[[ Excerpted data, beginning ]]

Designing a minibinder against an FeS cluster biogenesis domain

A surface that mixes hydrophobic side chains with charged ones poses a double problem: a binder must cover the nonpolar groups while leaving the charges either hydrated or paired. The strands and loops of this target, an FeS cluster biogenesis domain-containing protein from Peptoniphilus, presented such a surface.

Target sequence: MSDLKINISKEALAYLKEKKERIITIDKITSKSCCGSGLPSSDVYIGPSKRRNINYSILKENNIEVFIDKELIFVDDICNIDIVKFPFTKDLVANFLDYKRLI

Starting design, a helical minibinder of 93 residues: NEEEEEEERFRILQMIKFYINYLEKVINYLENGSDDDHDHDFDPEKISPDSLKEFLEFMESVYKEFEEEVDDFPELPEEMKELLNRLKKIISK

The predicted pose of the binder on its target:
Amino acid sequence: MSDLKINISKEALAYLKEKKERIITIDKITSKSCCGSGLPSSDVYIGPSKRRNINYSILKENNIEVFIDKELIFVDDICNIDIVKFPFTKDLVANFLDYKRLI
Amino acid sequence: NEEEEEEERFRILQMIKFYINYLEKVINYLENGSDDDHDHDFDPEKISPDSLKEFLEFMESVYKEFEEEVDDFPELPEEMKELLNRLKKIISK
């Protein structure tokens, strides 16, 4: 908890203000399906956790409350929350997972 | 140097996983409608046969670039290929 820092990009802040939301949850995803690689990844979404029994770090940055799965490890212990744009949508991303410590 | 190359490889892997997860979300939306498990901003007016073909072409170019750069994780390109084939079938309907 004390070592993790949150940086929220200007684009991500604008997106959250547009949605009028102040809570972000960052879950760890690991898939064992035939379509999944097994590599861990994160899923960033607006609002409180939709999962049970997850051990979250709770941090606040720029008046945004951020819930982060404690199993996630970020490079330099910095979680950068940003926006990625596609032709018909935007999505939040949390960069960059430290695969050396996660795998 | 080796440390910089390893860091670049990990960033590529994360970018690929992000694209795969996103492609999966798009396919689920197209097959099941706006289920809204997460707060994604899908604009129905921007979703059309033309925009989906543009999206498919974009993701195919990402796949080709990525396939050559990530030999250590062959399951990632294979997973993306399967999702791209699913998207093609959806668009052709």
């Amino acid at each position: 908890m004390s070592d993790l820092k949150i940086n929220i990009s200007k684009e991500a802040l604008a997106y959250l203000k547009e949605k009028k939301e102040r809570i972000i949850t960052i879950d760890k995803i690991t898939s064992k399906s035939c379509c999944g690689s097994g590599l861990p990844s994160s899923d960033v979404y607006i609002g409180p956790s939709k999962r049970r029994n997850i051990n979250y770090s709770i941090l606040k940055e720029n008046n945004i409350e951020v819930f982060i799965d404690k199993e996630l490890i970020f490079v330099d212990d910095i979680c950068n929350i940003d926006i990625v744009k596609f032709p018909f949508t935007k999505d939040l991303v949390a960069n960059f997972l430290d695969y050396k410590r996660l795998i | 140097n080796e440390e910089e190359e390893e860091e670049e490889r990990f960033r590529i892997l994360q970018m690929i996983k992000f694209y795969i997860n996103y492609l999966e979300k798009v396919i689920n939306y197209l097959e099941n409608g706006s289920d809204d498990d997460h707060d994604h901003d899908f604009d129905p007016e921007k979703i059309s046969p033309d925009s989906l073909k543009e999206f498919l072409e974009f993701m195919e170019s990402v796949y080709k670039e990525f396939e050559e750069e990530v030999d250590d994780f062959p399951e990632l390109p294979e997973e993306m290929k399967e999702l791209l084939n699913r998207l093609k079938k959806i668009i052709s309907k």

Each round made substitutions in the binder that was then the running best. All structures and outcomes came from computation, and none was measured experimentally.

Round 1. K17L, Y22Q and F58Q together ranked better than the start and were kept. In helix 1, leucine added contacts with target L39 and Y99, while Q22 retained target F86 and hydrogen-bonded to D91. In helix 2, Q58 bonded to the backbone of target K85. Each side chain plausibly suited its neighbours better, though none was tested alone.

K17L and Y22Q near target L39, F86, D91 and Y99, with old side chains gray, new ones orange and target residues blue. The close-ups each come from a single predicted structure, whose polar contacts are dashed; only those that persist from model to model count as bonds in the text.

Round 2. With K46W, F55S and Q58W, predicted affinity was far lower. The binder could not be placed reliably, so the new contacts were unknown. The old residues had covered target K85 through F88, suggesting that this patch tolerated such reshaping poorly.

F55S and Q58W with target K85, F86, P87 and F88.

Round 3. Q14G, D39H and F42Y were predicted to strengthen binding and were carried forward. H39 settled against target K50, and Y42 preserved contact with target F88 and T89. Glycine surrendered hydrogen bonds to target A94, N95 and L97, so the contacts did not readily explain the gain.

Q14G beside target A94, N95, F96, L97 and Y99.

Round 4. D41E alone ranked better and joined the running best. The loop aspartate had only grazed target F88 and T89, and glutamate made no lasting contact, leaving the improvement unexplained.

[[ Excerpted data, end ]]

Copy, with no alteration, the line that contains "Q14G beside target" and each remaining line of the listing above.

Q14G beside target A94, N95, F96, L97 and Y99.

Round 4. D41E alone ranked better and joined the running best. The loop aspartate had only grazed target F88 and T89, and glutamate made no lasting contact, leaving the improvement unexplained.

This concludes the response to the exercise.